⟨

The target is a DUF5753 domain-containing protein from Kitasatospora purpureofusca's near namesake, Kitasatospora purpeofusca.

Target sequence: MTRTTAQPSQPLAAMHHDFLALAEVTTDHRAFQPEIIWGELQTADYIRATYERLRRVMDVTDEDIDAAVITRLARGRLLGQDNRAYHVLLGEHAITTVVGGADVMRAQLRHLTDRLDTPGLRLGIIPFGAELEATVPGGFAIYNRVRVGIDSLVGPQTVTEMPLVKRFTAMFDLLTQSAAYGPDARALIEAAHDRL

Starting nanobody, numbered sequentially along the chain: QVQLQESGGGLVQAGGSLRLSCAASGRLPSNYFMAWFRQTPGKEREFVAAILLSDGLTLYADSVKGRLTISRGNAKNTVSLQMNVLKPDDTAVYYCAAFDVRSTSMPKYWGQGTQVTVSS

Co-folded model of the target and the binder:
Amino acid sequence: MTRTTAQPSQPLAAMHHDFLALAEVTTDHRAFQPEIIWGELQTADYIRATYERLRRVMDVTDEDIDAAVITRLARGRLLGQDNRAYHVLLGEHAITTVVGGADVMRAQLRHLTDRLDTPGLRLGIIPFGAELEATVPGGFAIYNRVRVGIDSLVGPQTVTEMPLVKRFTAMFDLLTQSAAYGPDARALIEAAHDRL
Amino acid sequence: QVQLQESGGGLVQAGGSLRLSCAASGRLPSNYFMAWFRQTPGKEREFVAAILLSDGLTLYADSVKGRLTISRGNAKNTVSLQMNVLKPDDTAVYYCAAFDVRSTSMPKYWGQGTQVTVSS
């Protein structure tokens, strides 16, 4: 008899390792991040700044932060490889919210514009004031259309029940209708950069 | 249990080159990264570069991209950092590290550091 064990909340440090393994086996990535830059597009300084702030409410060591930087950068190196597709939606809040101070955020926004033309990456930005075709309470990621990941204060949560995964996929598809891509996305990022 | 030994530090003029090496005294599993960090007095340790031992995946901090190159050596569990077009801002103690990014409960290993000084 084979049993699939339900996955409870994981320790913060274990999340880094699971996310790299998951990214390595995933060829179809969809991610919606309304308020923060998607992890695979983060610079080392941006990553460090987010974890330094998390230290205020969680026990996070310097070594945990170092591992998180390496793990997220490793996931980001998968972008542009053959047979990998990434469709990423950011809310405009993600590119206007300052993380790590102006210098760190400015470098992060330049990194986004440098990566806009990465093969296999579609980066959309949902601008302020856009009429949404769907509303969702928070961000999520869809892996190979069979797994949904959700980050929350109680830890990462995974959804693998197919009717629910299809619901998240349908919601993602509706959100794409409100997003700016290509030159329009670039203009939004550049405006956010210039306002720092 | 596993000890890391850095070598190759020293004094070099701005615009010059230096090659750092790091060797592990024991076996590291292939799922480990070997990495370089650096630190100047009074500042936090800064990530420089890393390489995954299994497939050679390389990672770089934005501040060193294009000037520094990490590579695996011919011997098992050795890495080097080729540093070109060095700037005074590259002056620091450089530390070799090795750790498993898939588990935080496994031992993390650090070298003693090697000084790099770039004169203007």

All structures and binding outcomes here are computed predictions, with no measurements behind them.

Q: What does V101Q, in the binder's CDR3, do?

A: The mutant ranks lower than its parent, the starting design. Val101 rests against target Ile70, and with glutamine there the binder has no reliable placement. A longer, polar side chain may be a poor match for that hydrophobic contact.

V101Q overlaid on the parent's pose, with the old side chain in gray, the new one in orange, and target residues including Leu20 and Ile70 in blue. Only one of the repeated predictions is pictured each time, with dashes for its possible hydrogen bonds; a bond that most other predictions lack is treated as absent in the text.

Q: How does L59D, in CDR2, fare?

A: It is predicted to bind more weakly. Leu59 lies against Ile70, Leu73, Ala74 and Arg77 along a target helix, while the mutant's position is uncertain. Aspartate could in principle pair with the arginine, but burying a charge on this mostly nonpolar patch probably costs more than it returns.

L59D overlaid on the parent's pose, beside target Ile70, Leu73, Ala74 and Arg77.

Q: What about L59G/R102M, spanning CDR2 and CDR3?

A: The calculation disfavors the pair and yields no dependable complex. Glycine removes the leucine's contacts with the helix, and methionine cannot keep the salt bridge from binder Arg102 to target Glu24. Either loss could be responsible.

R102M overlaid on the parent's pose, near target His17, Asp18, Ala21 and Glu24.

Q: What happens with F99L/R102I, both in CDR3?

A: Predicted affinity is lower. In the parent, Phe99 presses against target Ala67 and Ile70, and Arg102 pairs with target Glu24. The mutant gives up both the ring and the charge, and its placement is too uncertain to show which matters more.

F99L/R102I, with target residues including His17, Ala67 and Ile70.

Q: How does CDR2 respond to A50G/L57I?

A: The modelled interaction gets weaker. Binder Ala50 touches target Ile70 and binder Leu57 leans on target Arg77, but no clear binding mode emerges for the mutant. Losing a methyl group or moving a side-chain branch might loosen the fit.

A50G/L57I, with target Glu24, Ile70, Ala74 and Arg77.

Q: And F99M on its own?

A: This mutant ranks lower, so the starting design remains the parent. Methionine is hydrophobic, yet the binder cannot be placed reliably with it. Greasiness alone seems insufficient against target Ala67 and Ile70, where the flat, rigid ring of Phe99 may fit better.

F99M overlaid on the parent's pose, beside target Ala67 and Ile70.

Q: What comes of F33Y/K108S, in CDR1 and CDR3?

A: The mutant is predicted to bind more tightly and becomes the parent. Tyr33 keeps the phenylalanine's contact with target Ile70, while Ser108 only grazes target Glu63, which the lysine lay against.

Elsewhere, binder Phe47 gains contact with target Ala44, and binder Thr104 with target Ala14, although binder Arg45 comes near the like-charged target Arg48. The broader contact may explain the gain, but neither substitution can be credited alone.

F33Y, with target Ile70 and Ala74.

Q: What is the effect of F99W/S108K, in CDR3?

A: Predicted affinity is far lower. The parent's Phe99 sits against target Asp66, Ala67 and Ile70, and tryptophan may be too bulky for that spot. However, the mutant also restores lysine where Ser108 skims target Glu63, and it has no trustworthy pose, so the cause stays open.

⟩
⟨

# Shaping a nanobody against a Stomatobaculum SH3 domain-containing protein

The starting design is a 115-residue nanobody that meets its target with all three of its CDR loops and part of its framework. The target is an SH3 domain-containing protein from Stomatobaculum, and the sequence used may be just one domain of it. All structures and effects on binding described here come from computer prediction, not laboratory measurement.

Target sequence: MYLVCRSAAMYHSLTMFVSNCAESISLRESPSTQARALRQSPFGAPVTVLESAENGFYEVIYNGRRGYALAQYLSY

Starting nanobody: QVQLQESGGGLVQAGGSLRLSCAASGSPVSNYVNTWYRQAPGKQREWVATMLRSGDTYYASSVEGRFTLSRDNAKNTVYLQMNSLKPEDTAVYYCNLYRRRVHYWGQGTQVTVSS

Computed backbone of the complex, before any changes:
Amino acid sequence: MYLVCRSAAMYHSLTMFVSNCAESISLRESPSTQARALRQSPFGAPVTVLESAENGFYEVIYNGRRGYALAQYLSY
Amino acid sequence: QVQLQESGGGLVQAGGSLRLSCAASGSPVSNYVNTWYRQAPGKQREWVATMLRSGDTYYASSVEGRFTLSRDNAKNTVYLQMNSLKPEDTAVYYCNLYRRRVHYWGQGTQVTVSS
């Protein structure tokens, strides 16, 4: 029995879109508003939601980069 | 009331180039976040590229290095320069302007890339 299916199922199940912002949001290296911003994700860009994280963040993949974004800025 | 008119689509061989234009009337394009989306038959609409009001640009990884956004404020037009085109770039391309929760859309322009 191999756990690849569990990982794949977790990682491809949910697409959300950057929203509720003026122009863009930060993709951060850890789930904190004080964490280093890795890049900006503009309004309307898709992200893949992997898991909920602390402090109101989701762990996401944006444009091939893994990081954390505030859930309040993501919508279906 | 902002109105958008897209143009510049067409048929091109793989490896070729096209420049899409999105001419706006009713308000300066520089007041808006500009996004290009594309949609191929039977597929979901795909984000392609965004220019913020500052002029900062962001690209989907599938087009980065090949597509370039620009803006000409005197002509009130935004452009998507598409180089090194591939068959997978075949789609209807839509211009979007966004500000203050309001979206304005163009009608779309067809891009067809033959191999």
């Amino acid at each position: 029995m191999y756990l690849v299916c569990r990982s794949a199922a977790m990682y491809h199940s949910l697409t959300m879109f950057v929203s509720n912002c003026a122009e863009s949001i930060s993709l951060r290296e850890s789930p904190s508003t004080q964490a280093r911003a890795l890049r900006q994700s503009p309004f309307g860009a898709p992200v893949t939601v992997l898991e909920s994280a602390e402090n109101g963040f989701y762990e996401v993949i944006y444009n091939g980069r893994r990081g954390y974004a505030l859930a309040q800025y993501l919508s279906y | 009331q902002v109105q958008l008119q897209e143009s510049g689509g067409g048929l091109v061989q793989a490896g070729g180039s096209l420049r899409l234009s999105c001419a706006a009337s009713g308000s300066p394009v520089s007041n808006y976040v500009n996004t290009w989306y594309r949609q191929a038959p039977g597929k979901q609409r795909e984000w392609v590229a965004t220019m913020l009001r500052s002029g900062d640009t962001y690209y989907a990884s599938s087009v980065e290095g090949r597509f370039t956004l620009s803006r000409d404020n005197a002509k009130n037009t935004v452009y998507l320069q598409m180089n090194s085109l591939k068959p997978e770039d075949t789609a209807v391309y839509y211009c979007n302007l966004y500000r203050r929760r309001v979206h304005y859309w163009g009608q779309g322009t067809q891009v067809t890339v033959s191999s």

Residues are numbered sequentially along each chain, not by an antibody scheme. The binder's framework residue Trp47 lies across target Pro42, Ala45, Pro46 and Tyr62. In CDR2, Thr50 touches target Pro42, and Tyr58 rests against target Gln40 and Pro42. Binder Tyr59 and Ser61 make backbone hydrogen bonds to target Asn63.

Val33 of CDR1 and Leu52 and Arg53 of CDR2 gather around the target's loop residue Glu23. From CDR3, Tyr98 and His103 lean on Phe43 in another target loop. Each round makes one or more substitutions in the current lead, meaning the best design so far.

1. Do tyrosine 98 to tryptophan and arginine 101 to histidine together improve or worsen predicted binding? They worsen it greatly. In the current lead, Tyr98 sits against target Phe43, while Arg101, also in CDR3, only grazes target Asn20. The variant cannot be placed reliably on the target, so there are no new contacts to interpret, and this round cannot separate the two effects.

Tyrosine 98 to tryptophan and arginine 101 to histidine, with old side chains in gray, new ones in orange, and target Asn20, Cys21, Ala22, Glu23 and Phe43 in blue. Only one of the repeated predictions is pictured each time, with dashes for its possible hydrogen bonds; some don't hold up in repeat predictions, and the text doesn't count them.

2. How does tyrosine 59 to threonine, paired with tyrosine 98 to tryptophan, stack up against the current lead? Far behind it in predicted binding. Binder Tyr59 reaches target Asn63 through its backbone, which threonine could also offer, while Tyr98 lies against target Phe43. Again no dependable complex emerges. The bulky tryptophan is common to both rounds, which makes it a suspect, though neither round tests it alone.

⟩
⟨

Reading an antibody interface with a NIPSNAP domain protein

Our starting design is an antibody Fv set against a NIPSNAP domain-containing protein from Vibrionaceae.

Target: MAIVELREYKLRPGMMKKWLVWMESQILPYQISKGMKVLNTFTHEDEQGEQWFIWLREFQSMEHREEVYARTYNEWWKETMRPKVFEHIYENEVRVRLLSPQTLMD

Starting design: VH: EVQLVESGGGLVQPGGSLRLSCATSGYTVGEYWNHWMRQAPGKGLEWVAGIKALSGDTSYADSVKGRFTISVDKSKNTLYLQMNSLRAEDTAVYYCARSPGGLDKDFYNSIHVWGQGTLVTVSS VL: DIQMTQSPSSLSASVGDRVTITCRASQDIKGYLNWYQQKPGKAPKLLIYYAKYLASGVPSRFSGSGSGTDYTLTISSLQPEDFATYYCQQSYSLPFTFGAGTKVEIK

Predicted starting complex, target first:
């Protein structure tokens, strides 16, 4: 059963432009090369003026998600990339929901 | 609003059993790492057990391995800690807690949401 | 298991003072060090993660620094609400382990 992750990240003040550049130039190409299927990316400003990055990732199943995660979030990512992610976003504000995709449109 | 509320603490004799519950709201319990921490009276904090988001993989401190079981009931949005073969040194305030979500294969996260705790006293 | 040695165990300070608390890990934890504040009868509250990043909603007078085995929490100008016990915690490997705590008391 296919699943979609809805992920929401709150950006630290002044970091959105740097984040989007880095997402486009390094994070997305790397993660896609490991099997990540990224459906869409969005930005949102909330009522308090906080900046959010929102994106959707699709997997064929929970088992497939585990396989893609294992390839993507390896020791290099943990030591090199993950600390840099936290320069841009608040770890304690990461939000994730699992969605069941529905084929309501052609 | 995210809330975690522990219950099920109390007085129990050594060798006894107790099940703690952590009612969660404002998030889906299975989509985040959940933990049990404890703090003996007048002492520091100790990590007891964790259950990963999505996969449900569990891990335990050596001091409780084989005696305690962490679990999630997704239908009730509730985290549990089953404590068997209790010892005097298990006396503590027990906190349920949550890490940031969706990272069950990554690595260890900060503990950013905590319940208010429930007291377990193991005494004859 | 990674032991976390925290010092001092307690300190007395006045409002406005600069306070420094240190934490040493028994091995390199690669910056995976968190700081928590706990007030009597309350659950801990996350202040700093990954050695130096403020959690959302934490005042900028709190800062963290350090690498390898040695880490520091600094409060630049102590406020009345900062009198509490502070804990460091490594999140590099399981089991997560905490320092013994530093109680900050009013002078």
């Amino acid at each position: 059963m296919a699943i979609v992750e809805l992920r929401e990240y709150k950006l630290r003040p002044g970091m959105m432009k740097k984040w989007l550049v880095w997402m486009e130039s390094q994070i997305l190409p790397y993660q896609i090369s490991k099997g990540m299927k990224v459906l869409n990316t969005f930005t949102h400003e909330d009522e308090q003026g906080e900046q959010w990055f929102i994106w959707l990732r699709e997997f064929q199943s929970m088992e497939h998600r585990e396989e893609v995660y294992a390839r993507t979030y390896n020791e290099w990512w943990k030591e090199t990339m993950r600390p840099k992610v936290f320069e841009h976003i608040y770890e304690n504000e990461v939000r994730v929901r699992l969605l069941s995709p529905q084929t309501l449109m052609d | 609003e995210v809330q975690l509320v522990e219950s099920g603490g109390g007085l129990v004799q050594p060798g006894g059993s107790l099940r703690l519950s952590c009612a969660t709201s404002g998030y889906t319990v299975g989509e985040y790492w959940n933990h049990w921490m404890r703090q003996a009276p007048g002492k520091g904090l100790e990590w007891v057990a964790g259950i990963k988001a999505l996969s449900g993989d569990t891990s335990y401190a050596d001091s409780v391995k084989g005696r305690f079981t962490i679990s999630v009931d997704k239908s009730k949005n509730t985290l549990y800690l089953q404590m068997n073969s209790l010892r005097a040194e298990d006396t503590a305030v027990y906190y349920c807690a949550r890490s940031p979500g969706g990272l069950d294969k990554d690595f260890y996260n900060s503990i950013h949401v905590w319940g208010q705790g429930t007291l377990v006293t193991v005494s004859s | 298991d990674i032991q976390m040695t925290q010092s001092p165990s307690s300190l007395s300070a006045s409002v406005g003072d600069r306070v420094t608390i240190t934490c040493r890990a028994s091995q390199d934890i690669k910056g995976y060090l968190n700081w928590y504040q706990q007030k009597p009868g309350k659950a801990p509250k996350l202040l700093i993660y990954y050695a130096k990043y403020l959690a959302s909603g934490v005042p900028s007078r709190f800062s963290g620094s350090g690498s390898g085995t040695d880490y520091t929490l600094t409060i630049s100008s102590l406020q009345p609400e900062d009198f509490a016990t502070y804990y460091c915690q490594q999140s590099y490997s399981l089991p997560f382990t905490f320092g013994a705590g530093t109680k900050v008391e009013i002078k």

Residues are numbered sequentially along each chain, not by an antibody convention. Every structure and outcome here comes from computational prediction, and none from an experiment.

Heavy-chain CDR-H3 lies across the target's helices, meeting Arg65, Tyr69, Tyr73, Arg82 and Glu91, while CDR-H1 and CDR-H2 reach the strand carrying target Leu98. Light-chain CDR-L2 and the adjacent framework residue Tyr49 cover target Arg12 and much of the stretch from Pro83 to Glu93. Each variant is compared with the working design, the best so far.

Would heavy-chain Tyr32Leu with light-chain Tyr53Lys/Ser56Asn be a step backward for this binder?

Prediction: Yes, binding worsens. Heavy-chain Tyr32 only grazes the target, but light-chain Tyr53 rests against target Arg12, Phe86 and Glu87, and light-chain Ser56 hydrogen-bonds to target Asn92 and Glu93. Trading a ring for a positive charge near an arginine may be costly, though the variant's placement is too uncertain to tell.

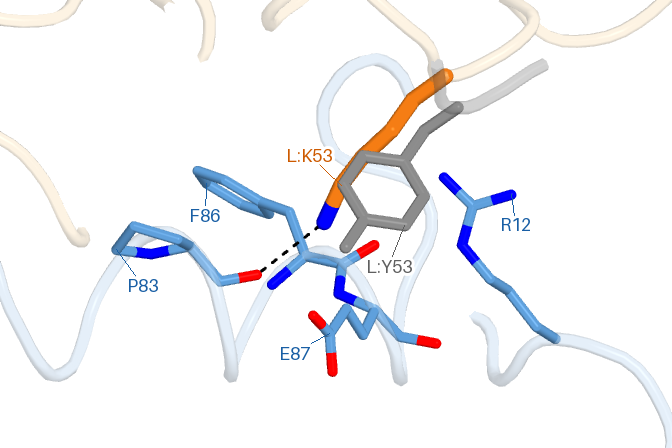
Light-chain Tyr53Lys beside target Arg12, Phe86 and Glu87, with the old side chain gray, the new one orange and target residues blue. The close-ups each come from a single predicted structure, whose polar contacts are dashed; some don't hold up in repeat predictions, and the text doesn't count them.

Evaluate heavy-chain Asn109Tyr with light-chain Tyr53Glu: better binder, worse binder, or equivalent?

⟩

What needs to be done:
Transcribe the lines above between the line holding "Q: How does CDR2 respond to A50G/L57I?" and the line holding "Q: What comes", inclusive, exactly as they stand and with nothing added.

Result for this exercise:
Q: How does CDR2 respond to A50G/L57I?

A: The modelled interaction gets weaker. Binder Ala50 touches target Ile70 and binder Leu57 leans on target Arg77, but no clear binding mode emerges for the mutant. Losing a methyl group or moving a side-chain branch might loosen the fit.

A50G/L57I, with target Glu24, Ile70, Ala74 and Arg77.

Q: And F99M on its own?

A: This mutant ranks lower, so the starting design remains the parent. Methionine is hydrophobic, yet the binder cannot be placed reliably with it. Greasiness alone seems insufficient against target Ala67 and Ile70, where the flat, rigid ring of Phe99 may fit better.

F99M overlaid on the parent's pose, beside target Ala67 and Ile70.

Q: What comes of F33Y/K108S, in CDR1 and CDR3?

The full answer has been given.